## Goal of the exercise
Return all lines from the listing below that include the word "contacts".

[Excerpted data — start]

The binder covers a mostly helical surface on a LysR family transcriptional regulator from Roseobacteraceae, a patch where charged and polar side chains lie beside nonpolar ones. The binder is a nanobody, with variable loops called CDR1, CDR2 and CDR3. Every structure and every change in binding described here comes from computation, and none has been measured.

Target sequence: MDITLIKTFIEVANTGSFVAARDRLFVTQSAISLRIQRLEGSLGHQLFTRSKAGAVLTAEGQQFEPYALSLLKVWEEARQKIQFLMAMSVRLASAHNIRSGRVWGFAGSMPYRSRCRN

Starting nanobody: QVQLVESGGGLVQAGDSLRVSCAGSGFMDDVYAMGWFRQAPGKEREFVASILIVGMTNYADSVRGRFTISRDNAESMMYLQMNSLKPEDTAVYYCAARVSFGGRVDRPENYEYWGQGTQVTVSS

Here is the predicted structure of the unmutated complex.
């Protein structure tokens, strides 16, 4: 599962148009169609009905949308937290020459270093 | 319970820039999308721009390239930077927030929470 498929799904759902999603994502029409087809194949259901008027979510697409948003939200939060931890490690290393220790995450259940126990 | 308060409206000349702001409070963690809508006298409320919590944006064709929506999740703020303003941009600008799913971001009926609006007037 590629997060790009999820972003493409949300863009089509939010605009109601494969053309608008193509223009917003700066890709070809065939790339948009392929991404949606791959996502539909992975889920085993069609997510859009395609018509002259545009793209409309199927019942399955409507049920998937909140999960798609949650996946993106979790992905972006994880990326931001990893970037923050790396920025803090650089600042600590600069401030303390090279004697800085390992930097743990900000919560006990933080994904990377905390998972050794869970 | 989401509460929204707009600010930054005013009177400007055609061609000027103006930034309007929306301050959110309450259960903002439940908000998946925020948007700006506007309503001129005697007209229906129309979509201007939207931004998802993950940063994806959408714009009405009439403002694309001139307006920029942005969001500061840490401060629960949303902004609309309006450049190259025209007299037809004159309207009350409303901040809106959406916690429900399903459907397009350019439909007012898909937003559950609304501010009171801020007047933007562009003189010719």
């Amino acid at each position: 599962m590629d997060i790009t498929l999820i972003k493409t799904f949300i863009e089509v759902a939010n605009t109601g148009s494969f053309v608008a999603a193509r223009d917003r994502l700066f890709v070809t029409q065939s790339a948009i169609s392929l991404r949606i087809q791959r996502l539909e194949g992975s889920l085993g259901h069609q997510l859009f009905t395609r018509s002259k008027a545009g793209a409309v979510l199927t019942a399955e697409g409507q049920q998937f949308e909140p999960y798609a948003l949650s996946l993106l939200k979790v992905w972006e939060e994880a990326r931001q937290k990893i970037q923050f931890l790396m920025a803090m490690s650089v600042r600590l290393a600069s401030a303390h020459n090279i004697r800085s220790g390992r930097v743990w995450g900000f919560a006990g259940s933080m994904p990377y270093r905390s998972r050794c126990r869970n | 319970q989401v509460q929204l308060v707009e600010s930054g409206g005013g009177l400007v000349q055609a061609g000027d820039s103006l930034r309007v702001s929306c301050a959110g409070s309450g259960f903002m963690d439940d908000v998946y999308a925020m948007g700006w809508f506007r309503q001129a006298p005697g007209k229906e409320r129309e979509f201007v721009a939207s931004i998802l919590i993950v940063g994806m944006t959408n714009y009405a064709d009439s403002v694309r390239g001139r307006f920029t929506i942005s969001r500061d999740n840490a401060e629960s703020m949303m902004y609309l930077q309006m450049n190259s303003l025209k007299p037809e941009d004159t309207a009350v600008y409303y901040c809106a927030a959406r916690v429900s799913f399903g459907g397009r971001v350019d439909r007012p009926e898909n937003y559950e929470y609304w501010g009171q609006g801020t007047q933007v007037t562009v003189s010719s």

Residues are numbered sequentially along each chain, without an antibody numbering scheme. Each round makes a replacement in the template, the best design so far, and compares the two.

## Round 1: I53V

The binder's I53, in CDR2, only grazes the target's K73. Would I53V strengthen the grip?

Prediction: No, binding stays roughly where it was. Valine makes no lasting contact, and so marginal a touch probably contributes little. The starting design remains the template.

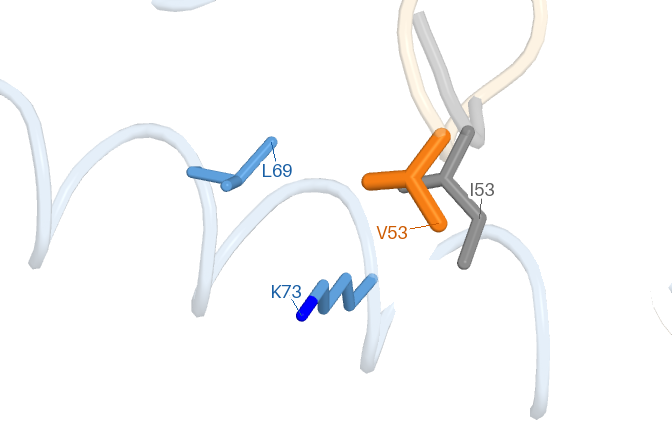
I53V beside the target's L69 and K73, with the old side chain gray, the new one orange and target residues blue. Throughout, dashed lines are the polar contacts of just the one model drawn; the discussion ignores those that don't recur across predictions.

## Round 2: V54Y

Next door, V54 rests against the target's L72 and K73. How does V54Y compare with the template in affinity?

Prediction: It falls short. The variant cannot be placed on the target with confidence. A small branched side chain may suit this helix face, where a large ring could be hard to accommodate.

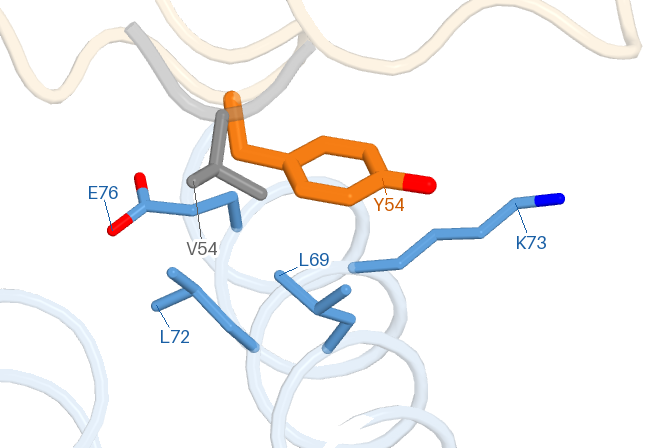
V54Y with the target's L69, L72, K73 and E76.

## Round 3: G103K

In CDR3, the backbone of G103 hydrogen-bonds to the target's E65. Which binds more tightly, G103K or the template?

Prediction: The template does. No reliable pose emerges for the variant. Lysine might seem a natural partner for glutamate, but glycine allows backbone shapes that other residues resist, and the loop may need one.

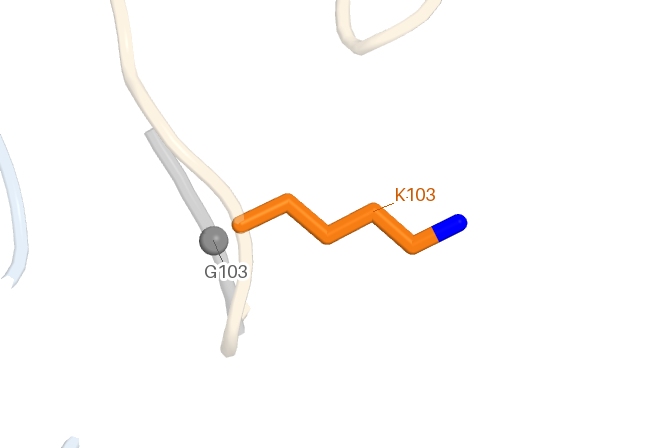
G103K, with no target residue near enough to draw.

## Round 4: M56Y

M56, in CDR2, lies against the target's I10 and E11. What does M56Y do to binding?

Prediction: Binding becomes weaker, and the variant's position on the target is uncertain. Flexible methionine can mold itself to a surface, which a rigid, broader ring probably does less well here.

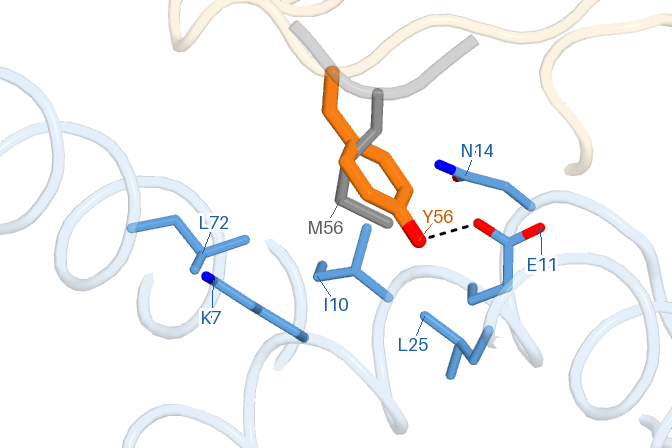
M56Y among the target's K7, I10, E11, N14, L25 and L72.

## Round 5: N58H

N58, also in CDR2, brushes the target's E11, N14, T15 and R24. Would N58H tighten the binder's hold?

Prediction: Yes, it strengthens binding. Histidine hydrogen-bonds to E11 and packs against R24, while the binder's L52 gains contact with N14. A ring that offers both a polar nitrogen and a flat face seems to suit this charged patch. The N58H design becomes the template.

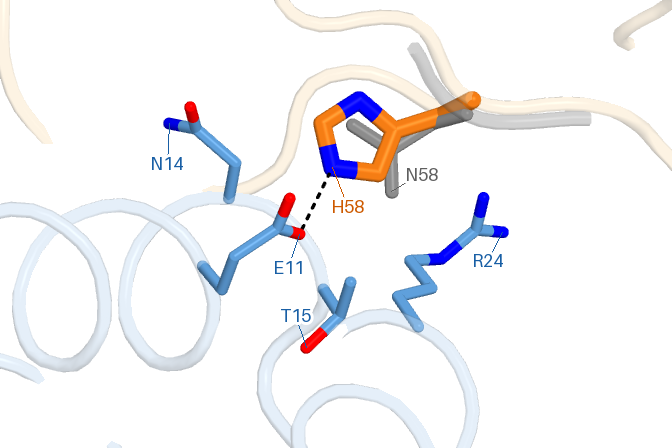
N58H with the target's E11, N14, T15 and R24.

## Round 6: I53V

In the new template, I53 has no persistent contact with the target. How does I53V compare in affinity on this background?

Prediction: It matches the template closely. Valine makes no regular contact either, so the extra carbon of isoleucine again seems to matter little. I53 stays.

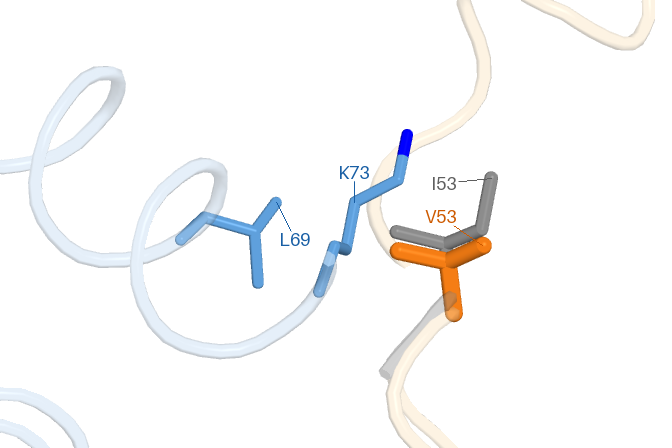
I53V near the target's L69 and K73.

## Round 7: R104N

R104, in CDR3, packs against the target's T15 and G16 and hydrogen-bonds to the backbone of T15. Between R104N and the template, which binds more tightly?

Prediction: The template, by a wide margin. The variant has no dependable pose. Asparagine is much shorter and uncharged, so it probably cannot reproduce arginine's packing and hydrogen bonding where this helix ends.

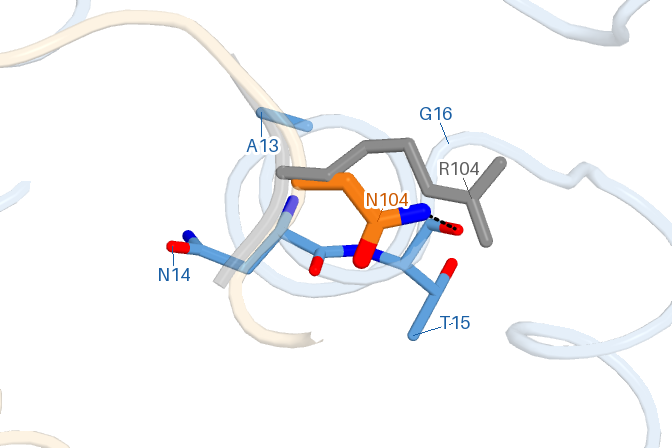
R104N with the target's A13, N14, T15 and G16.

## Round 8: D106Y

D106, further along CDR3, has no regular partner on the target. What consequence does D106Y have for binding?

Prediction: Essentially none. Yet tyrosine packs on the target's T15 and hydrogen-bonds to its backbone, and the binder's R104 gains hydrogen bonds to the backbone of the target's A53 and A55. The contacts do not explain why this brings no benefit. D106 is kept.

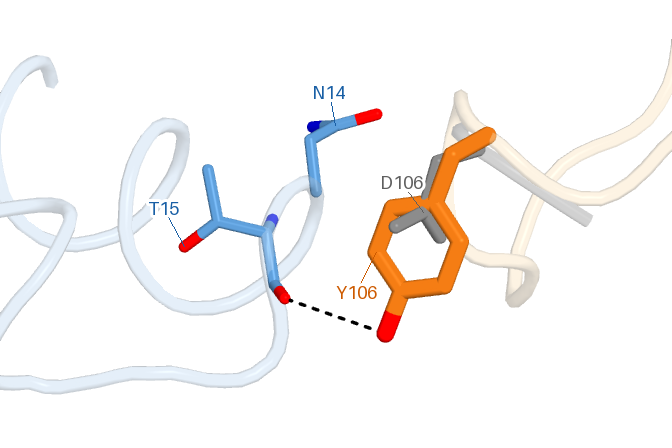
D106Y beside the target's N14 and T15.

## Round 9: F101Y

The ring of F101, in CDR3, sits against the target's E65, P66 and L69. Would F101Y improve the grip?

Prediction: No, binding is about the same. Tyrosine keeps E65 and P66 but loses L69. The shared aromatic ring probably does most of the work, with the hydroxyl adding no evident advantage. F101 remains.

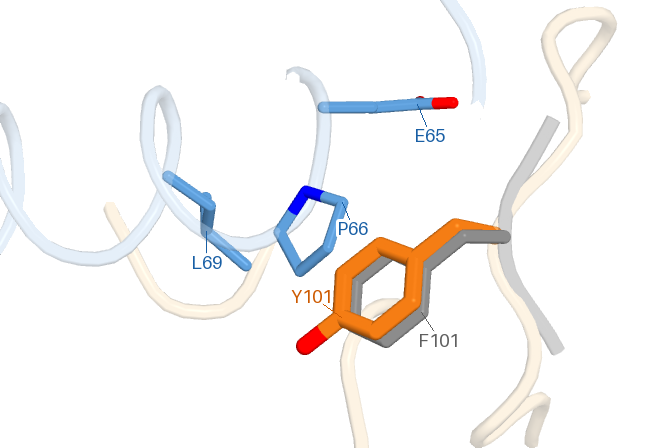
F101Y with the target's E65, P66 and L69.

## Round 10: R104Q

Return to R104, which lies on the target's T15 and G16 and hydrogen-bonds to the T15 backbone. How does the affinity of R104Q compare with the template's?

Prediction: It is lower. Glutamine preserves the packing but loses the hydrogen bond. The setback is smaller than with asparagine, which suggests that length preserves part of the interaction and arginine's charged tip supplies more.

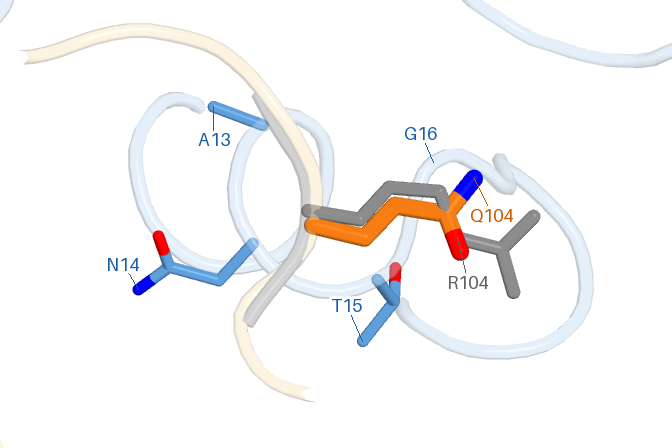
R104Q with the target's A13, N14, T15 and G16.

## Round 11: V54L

[Excerpted data — finish]

## Output for this exercise
I53V beside the target's L69 and K73, with the old side chain gray, the new one orange and target residues blue. Throughout, dashed lines are the polar contacts of just the one model drawn; the discussion ignores those that don't recur across predictions.
Prediction: Essentially none. Yet tyrosine packs on the target's T15 and hydrogen-bonds to its backbone, and the binder's R104 gains hydrogen bonds to the backbone of the target's A53 and A55. The contacts do not explain why this brings no benefit. D106 is kept.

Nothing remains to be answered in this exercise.